→ **Exercise aim**:
Select every line below containing the word "sits".
━━ Supplied data ━━
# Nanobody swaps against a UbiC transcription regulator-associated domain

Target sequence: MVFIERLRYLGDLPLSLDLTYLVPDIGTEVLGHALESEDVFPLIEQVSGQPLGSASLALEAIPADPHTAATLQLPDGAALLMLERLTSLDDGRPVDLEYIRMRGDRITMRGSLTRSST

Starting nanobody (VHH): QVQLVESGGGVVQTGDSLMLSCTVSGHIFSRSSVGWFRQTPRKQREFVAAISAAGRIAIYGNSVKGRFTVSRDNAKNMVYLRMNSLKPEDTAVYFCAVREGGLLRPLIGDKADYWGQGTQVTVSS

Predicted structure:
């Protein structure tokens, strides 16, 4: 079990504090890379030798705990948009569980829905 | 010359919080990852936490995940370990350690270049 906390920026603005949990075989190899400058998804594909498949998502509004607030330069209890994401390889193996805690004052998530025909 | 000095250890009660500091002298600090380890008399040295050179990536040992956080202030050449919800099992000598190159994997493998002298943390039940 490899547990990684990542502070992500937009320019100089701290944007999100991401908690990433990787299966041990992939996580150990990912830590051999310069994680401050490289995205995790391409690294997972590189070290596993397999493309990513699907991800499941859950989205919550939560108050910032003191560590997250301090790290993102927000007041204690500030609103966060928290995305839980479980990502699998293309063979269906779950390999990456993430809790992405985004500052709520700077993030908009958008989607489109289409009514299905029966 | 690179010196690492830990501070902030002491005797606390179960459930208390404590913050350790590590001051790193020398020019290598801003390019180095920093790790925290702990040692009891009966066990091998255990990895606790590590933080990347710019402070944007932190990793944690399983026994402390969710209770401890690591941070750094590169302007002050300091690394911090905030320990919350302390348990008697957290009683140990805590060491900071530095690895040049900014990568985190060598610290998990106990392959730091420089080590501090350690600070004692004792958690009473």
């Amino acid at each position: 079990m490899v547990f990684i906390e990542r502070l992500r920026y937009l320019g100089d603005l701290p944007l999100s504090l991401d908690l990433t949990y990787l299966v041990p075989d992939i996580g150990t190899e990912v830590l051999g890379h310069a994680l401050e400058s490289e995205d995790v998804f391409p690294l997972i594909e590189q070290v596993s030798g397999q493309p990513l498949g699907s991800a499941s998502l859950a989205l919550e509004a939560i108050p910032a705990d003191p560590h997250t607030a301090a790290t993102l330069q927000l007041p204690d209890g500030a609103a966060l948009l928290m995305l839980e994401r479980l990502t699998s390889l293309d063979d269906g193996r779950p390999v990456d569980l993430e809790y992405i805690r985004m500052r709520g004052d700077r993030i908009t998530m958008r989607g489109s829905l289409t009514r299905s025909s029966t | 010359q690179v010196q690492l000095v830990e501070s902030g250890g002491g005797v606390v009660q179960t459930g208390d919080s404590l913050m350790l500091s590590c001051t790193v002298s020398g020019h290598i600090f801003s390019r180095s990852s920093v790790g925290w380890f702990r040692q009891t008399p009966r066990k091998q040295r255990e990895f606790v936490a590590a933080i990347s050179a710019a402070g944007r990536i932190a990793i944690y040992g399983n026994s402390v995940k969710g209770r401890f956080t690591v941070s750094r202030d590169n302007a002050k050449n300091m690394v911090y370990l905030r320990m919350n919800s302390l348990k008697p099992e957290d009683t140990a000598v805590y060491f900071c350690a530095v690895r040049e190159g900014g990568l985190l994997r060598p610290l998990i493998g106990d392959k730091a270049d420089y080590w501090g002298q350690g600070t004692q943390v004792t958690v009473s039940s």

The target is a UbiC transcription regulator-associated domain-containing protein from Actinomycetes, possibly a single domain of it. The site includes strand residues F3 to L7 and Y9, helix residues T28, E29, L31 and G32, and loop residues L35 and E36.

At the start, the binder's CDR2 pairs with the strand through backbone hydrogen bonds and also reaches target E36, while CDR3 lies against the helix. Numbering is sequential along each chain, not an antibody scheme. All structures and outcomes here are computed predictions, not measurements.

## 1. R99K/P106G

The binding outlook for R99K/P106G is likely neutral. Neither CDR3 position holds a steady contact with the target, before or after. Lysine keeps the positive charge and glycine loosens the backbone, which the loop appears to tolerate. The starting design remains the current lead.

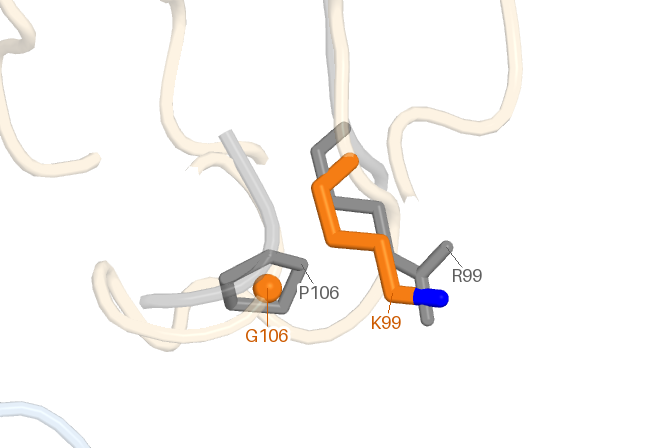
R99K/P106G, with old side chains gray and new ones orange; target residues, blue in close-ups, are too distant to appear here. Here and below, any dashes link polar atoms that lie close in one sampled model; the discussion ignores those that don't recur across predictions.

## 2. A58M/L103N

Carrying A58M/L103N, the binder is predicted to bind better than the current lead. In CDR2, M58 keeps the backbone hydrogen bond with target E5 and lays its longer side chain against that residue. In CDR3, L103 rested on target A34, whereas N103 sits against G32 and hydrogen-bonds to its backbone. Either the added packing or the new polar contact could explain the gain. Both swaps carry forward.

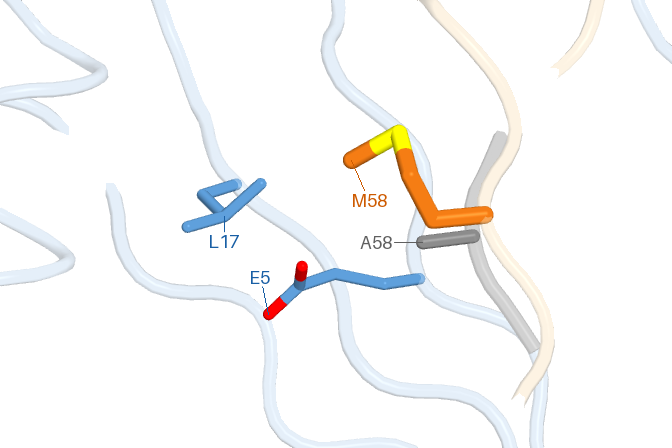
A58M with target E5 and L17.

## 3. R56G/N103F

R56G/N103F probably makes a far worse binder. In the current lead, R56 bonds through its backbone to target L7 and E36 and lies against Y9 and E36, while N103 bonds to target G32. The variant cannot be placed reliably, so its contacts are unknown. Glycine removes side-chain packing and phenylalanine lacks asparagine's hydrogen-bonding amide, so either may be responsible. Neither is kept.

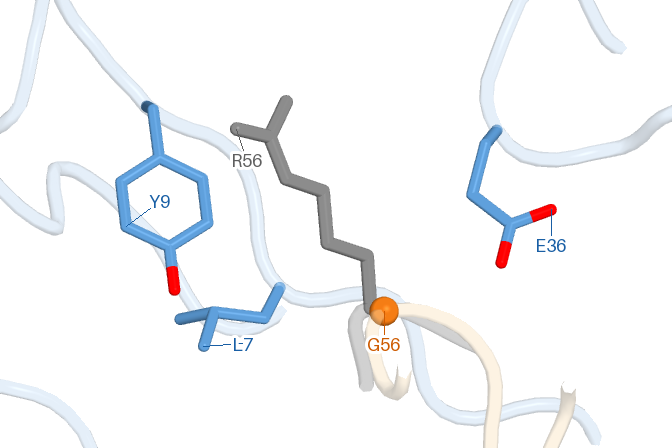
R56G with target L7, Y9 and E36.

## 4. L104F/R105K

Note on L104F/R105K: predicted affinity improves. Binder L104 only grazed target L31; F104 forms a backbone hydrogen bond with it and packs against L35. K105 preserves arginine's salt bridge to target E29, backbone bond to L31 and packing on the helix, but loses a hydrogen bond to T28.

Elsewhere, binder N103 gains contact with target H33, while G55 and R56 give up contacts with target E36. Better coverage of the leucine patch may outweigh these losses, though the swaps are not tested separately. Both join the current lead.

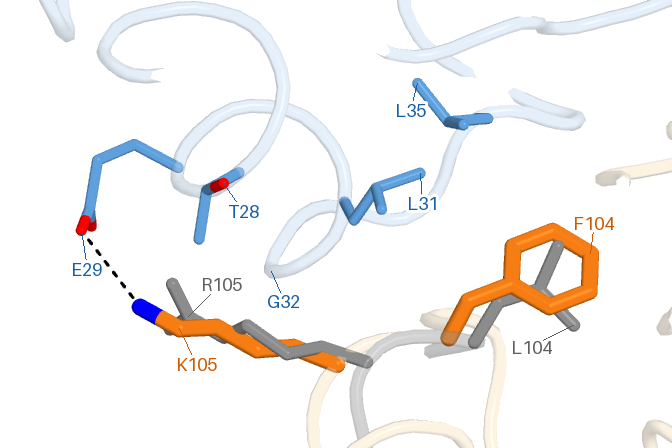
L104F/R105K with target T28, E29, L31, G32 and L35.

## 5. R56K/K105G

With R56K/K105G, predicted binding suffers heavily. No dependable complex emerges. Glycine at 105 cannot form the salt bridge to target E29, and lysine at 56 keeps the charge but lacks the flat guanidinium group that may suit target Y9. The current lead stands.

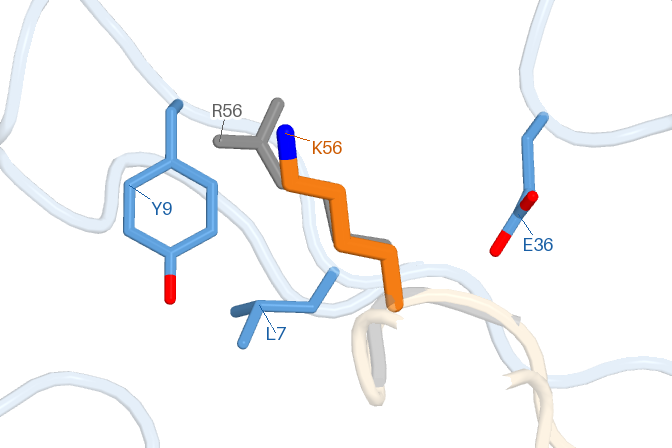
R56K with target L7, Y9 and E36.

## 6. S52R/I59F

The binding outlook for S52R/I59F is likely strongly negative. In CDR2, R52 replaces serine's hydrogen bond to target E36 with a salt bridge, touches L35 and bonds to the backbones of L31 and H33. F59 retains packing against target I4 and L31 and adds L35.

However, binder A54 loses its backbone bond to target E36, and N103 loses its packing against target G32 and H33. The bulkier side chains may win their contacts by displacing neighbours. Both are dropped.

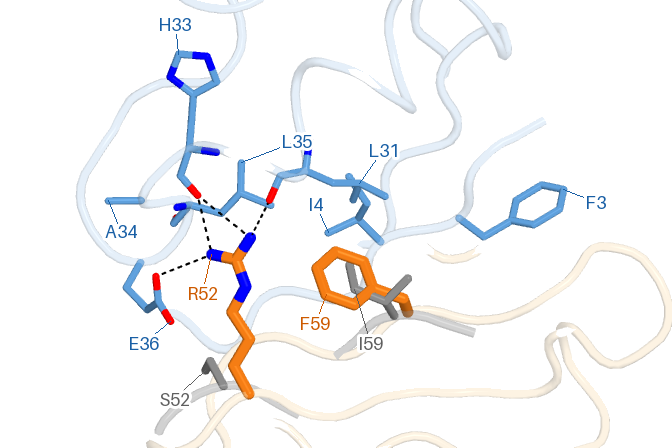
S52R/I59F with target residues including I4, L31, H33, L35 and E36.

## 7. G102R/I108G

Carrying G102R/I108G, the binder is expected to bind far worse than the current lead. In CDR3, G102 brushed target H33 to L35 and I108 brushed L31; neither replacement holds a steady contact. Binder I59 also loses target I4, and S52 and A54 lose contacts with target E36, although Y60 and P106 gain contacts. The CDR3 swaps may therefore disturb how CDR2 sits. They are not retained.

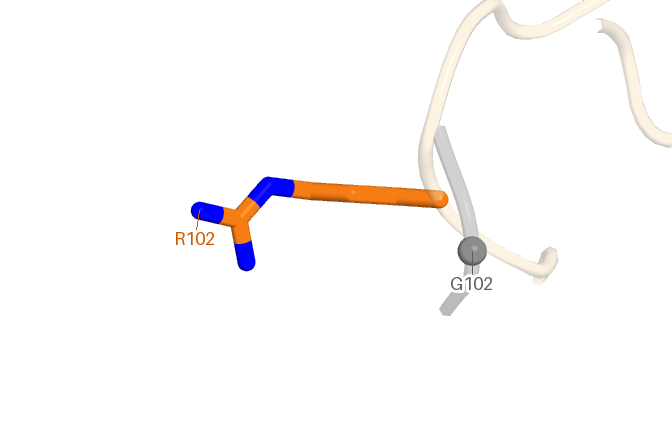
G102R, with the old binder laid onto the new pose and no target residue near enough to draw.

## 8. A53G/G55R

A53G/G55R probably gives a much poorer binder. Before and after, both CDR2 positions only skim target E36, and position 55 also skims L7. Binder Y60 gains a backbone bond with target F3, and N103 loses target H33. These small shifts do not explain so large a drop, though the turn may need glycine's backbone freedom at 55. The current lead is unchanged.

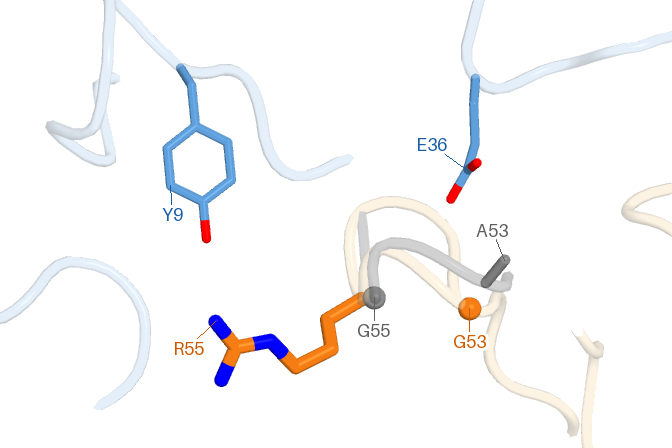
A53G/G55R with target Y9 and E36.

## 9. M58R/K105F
━━━
→ **Finished exercise**:
Carrying A58M/L103N, the binder is predicted to bind better than the current lead. In CDR2, M58 keeps the backbone hydrogen bond with target E5 and lays its longer side chain against that residue. In CDR3, L103 rested on target A34, whereas N103 sits against G32 and hydrogen-bonds to its backbone. Either the added packing or the new polar contact could explain the gain. Both swaps carry forward.
Carrying G102R/I108G, the binder is expected to bind far worse than the current lead. In CDR3, G102 brushed target H33 to L35 and I108 brushed L31; neither replacement holds a steady contact. Binder I59 also loses target I4, and S52 and A54 lose contacts with target E36, although Y60 and P106 gain contacts. The CDR3 swaps may therefore disturb how CDR2 sits. They are not retained.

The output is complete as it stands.